Top of Provided data
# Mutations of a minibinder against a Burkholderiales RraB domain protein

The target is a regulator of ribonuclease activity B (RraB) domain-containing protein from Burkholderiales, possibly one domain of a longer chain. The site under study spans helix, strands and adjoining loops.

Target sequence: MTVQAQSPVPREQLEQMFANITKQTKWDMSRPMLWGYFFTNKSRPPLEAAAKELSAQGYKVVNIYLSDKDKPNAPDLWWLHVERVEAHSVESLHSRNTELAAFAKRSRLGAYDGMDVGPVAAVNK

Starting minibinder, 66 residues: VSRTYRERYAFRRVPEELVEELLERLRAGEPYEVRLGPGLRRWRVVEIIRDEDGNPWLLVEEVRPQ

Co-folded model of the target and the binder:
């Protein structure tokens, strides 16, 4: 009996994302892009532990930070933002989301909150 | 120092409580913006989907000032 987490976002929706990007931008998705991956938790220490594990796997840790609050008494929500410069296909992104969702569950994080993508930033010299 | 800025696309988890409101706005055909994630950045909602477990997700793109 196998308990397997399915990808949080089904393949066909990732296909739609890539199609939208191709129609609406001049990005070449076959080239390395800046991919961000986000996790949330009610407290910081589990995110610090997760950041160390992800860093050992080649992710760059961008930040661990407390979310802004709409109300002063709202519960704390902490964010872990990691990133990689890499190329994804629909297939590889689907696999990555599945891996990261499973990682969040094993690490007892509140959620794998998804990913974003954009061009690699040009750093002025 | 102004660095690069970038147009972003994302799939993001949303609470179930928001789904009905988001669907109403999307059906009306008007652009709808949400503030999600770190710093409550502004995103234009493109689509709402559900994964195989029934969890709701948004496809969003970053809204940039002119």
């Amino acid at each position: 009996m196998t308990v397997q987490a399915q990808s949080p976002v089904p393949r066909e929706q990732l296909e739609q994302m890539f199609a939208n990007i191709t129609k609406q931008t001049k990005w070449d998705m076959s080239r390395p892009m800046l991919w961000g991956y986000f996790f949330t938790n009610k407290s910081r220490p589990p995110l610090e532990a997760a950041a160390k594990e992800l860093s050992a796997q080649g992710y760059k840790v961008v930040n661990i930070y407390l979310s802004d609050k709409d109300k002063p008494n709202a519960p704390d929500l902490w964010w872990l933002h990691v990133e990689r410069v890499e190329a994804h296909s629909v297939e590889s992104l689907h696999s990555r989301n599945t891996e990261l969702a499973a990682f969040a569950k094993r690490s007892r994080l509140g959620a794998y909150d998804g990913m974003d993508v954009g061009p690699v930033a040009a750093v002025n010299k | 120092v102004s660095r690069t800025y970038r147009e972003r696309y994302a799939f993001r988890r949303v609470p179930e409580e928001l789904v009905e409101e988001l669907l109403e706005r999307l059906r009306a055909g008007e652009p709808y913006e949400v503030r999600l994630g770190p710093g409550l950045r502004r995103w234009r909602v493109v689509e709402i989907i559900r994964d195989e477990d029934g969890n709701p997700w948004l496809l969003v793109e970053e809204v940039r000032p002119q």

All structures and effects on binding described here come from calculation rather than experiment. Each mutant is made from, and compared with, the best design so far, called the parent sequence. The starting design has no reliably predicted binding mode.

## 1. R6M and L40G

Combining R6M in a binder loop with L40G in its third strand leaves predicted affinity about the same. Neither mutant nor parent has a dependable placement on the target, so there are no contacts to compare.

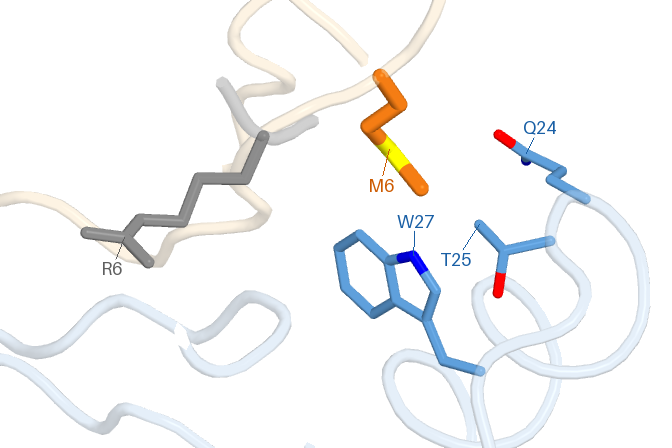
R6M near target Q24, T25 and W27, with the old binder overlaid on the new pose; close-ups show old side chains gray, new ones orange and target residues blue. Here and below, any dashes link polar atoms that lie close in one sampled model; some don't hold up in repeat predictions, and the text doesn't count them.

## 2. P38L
Bottom of Provided data
## Problem statement
The required output is each line of the entries that contains the word "model".

## Response to this task
Co-folded model of the target and the binder:
R6M near target Q24, T25 and W27, with the old binder overlaid on the new pose; close-ups show old side chains gray, new ones orange and target residues blue. Here and below, any dashes link polar atoms that lie close in one sampled model; some don't hold up in repeat predictions, and the text doesn't count them.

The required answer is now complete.